Abstract 3755
Background
EOX (EPI + oxaliplatin-OHP + capecitabine-CAPE) is still one of the standard regimens for M or LA GC, but the role of EPI is today widely questioned and DOC replaced it in many institutions. A new DOC-based combination was developed with attempt at increasing efficacy/activity vs EOX without the heavy toxicity of the “classic” DOC regimen.
Methods
From 1/2013 to 11/2018, 169 previously untreated patients (pts) with M (87,6%) or LA GC were randomized by 23 centers between low-TOX (arm A) and EOX (arm B): Arm A: DOC: 35 mg/m2 iv, d 1 and 8 + OHP: 80 mg/m2 iv, d 1 + CAPE: 750 mg/ m2 x2 daily p.o. for 2 weeks Arm B: EPI: 50 mg/m2 iv, d 1 +OHP: 130 mg/m2 iv, d 1 +CAPE: 625 mg/m2 x2 daily p.o. for 3 weeks Both regimens recycled q 3 weeks If no PD or heavy toxicity, pts were programmed on therapy for a maximum of 5 (if CR) or 6 courses (if PR or SD). The primary endpoint was PFS, the secondary OS, ORR, DCR and tolerability. The study was designed to detect a 35% (80% power at a two side 5% significance level) PFS increase with low-TOX and an interim analysis for futility was planned after the first 127 events (75% of expected).
Results
At the cut-off date of interim analysis, 164 pts (median age 62 y; 63,9% male; ECOG PS: 0 in 75,7%) have available data for evaluation of primary efficacy analysis. The median PFS (KM) was 5.8 months (95% CI: 5.0 – 7.8) in arm A vs 6.5 months (95% CI: 5.0 – 8.9) in arm B, without statistical difference (NS). Also OS was comparable in the two arms: 12.2 (95% CI: 8.6 -16.0) vs 12.8 months (95% CI: 9.1-21.0). ORR were 22% and 35.4% and DCR 59.8% and 65.9%, respectively, again NS. The median number of courses per patient was 6 and treatment modification was higher in arm A (90,2% vs 78%) with a weakly higher number of AE with CTC ≥ 3 in arm A (54 vs 41).
Conclusions
These results indicate that, on the basis of the planned futility analysis, it is unlikely that low-TOX regimen is able to reach the target of improvement against EOX, both in efficacy/activity and in tolerability. Therefore, if the clinician’s choice is in favour of a triplet (i.e. in aggressive or very symptomatic disease), EOX could remain a standard option.

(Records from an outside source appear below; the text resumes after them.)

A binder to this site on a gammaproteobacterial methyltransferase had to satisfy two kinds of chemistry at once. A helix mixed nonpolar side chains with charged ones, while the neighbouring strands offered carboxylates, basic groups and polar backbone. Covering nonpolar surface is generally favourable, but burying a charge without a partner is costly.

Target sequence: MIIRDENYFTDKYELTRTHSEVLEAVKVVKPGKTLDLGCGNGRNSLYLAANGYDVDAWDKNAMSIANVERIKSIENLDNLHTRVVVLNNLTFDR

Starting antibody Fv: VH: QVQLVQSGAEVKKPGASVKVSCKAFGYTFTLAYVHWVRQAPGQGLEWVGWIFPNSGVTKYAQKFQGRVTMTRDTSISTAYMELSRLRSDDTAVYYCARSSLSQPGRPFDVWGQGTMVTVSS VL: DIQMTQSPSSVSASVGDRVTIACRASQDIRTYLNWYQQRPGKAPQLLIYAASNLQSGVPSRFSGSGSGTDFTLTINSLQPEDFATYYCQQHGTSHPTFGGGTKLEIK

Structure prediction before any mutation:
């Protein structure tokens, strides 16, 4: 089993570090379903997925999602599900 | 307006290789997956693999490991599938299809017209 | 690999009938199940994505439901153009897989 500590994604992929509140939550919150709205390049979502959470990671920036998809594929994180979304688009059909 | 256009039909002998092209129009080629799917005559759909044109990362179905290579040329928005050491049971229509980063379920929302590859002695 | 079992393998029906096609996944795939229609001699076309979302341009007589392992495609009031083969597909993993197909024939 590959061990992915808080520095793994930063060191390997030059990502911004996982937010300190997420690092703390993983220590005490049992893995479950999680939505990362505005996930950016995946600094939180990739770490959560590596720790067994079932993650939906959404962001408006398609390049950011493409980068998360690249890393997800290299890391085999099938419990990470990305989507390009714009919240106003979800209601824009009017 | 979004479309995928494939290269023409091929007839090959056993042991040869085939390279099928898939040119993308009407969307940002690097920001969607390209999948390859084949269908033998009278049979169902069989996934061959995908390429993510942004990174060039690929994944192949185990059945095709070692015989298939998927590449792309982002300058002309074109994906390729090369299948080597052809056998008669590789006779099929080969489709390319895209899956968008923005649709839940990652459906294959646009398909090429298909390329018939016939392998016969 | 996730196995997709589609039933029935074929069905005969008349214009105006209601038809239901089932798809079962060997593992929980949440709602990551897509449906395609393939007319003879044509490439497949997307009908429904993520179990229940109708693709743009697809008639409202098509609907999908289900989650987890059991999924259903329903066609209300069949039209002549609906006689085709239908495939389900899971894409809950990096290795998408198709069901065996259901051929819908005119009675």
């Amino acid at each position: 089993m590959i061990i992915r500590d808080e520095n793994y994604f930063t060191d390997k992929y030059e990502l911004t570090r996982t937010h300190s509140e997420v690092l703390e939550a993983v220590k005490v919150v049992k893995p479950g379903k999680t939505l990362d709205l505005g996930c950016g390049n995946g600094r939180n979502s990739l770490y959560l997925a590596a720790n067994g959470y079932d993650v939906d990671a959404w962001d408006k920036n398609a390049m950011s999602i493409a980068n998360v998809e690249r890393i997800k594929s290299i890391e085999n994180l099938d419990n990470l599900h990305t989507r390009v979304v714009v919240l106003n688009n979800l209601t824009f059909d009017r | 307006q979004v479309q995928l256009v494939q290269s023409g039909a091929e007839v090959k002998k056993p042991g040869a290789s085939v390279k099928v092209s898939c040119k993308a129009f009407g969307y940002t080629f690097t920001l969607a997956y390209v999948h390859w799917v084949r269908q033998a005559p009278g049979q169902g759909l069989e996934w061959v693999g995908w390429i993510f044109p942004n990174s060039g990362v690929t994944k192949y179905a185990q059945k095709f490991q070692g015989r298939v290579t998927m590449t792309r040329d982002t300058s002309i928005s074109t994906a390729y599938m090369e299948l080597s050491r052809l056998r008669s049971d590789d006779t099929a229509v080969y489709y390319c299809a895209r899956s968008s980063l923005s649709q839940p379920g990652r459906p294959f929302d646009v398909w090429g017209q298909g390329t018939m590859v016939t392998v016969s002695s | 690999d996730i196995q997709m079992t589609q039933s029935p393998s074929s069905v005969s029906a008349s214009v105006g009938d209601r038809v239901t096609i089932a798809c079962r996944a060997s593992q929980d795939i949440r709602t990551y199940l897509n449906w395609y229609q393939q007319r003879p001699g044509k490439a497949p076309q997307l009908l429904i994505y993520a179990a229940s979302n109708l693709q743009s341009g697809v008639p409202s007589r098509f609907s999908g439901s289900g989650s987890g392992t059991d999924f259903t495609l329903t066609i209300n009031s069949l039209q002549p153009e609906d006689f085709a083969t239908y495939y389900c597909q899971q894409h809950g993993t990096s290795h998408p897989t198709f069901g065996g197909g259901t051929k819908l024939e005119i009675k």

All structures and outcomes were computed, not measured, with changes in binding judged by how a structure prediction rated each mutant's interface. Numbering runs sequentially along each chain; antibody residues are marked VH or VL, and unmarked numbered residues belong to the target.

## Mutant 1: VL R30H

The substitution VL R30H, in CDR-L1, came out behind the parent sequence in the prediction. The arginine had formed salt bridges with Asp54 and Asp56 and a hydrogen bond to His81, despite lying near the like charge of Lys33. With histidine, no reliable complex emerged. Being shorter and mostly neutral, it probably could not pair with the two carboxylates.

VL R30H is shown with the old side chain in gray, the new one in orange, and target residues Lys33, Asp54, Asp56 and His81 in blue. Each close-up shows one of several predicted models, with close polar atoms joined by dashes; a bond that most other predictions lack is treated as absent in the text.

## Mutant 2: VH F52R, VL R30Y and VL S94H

Clinical trial identification
NCT02076594.
Editorial acknowledgement
Legal entity responsible for the study
GISCAD.
Funding
Study carried out within the Rete Oncologica Lombarda-ROL project and founded as per the Deliberazioni di Giunta Regionale (DGR) di Regione Lombardia n° VIII/010761 dell’11-12-2009 e DGR IX/1485 del 30-03-2011”.
Disclosure
All authors have declared no conflicts of interest.